§ Task goal:
Among the lines below, a stretch begins at the one with "Each step edits" and ends at the one with "Step 1. Arg31Asn". Repeat that stretch exactly, ends included.

[Stored data Boundary: Start]

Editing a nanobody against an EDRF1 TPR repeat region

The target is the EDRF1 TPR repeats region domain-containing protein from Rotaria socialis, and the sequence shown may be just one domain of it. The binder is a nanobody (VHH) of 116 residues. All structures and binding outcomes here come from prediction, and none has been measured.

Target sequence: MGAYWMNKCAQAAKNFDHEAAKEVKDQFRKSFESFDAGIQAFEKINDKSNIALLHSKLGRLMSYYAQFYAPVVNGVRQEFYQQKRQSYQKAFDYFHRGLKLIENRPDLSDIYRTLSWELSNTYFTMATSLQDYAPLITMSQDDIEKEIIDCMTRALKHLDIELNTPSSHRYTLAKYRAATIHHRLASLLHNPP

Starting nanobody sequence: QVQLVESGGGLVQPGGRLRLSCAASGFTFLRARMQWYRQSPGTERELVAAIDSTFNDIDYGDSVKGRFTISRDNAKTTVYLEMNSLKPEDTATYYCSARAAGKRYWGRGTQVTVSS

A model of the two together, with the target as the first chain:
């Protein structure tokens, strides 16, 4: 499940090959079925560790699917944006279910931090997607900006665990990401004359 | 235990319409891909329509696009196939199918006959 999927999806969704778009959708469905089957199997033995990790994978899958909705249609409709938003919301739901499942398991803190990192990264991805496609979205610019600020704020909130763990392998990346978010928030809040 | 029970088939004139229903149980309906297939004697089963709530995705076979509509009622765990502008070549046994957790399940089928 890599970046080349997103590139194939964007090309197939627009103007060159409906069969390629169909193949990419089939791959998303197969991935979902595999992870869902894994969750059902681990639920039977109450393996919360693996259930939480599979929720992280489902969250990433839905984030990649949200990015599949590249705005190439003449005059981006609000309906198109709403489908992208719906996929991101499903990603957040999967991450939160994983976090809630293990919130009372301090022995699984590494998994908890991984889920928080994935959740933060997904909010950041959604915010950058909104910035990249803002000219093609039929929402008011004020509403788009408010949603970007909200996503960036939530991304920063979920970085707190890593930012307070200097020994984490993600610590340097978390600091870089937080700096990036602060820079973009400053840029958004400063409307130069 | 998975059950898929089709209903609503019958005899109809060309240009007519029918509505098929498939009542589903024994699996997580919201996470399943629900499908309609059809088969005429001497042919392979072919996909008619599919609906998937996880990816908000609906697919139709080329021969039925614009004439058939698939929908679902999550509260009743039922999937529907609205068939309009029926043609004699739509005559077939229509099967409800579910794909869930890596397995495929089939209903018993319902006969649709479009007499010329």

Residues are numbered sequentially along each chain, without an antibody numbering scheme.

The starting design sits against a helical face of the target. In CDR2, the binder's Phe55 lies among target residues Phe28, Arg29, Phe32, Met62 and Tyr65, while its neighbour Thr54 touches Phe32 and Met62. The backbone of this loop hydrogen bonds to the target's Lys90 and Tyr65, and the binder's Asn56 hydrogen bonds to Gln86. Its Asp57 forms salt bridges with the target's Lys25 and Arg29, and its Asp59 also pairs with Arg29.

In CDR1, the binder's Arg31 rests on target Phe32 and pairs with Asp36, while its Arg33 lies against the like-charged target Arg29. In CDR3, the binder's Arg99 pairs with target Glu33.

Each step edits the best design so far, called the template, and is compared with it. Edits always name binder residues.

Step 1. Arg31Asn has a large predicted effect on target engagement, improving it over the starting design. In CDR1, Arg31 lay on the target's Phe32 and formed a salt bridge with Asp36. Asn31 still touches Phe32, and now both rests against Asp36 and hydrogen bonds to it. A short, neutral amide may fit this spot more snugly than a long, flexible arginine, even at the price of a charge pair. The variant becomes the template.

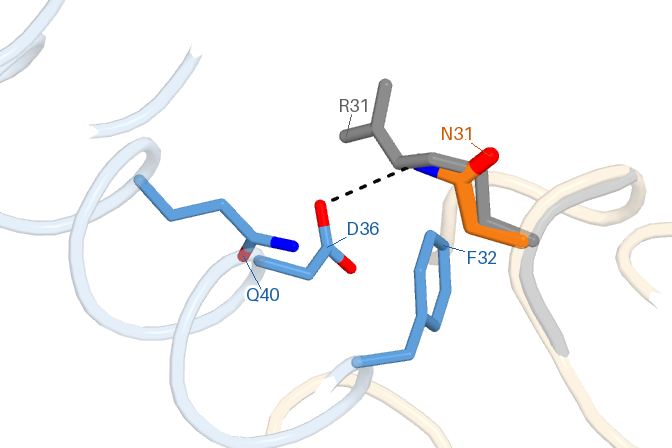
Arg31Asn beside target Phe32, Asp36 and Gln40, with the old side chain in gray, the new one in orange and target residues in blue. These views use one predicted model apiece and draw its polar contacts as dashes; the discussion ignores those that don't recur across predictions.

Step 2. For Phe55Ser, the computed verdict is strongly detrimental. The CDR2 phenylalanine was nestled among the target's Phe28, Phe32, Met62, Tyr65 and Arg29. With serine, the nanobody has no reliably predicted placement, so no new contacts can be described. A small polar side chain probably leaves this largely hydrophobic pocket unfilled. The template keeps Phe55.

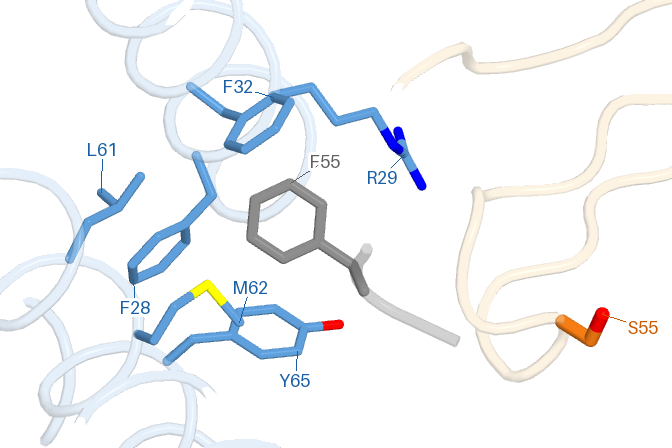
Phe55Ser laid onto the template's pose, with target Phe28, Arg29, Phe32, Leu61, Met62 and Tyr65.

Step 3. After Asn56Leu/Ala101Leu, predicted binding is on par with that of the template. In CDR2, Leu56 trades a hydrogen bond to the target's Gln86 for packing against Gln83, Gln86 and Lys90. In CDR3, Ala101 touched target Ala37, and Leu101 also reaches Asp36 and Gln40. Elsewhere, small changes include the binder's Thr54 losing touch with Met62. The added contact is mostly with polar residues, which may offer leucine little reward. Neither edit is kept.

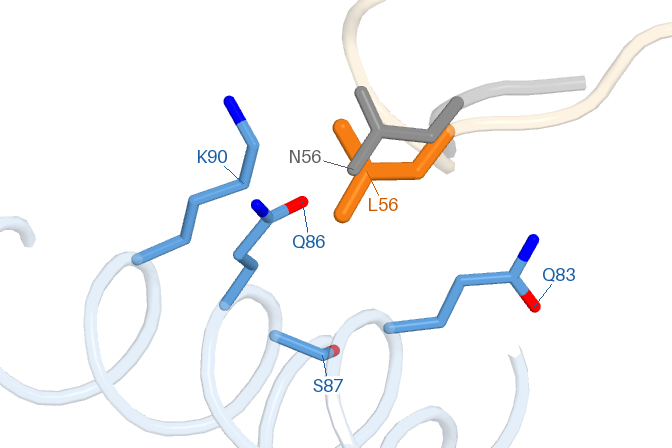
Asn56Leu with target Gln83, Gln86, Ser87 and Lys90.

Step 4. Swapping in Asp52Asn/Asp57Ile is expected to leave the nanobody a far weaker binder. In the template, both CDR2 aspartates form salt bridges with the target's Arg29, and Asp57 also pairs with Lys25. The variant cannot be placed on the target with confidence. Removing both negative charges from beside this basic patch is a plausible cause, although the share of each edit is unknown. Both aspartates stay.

[Stored data Boundary: End]

§ Task answer:
Each step edits the best design so far, called the template, and is compared with it. Edits always name binder residues.

Step 1. Arg31Asn has a large predicted effect on target engagement, improving it over the starting design. In CDR1, Arg31 lay on the target's Phe32 and formed a salt bridge with Asp36. Asn31 still touches Phe32, and now both rests against Asp36 and hydrogen bonds to it. A short, neutral amide may fit this spot more snugly than a long, flexible arginine, even at the price of a charge pair. The variant becomes the template.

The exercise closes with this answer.